Could you return every line of the records below that contains the word "bonded"?

▸ RECORD EXTRACTS
>>>>>

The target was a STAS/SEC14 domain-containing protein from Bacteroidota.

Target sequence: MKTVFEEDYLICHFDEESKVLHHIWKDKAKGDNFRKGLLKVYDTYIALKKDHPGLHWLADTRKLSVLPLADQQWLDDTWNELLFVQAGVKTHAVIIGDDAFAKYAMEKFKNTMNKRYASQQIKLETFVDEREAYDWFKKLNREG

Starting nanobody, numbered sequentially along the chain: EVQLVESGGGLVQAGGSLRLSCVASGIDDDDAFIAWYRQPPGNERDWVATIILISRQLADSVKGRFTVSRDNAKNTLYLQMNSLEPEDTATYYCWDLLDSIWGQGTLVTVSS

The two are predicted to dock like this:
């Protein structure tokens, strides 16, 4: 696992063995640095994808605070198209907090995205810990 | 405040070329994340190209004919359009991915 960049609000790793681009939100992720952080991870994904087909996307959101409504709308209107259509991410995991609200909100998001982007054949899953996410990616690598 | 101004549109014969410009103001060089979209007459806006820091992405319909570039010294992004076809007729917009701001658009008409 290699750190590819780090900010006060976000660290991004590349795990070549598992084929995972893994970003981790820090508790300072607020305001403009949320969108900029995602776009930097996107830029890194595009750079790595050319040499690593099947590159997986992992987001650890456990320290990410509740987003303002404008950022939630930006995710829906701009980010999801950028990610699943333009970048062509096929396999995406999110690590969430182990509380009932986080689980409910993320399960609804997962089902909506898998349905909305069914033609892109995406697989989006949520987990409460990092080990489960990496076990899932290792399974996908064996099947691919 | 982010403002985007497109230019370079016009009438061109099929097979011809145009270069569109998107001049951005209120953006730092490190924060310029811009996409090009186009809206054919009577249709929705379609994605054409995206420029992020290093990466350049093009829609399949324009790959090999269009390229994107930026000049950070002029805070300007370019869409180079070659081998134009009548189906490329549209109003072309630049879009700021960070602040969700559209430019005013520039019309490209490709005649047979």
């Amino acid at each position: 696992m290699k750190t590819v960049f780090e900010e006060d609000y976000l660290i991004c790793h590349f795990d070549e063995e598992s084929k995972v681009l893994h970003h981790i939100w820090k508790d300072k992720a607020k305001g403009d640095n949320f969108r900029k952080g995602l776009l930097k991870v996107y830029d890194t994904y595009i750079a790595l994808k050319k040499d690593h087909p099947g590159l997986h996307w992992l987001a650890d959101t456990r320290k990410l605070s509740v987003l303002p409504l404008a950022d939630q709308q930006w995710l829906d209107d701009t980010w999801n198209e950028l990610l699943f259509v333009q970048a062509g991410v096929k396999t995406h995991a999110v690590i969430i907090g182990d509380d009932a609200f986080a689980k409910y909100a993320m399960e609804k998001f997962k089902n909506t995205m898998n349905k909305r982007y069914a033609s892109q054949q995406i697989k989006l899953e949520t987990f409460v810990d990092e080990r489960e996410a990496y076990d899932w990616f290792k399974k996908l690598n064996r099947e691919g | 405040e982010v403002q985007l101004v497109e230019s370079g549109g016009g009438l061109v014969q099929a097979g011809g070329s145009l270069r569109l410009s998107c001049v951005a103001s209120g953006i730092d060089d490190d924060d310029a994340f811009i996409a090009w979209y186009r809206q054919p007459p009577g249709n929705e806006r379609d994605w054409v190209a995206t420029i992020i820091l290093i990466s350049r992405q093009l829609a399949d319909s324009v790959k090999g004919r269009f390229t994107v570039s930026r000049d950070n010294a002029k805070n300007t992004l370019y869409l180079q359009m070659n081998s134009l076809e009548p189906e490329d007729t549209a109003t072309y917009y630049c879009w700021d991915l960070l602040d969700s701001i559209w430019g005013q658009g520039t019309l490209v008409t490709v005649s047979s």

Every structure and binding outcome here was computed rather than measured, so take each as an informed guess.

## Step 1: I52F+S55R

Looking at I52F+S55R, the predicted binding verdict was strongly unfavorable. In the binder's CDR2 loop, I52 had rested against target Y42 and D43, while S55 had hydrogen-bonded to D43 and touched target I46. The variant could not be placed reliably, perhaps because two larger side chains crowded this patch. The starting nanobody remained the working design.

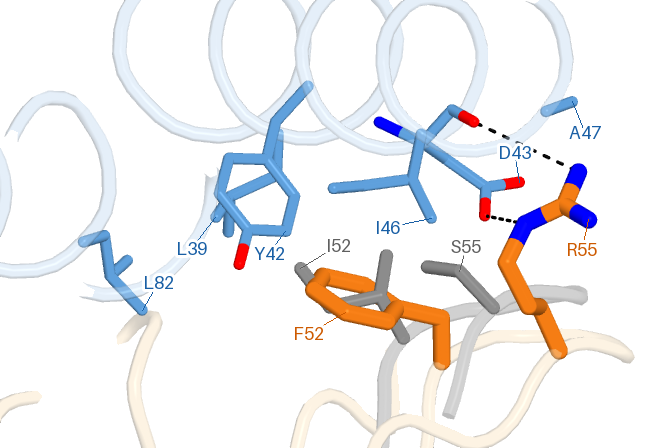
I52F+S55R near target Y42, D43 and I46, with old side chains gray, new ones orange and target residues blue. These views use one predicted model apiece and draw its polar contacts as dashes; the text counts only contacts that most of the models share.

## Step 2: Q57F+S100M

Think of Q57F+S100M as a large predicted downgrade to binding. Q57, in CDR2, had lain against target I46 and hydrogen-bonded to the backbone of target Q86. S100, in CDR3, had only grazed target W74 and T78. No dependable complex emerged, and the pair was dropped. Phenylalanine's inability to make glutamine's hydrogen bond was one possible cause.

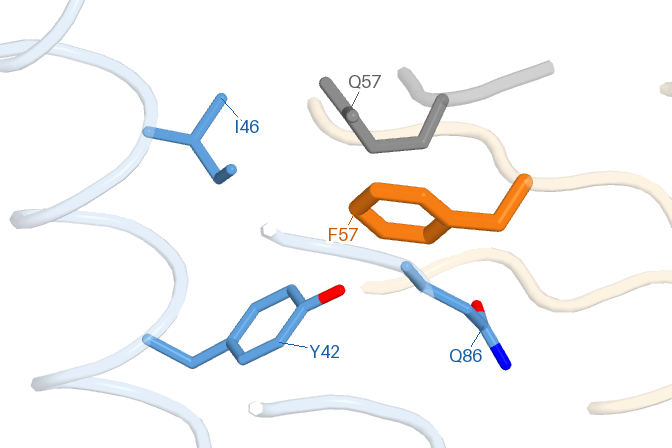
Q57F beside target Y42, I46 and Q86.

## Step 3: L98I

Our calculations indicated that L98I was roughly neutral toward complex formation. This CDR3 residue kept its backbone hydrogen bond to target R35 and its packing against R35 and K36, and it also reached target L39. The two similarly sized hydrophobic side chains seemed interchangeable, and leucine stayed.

<<<<<

▸ RESULT
Looking at I52F+S55R, the predicted binding verdict was strongly unfavorable. In the binder's CDR2 loop, I52 had rested against target Y42 and D43, while S55 had hydrogen-bonded to D43 and touched target I46. The variant could not be placed reliably, perhaps because two larger side chains crowded this patch. The starting nanobody remained the working design.
Think of Q57F+S100M as a large predicted downgrade to binding. Q57, in CDR2, had lain against target I46 and hydrogen-bonded to the backbone of target Q86. S100, in CDR3, had only grazed target W74 and T78. No dependable complex emerged, and the pair was dropped. Phenylalanine's inability to make glutamine's hydrogen bond was one possible cause.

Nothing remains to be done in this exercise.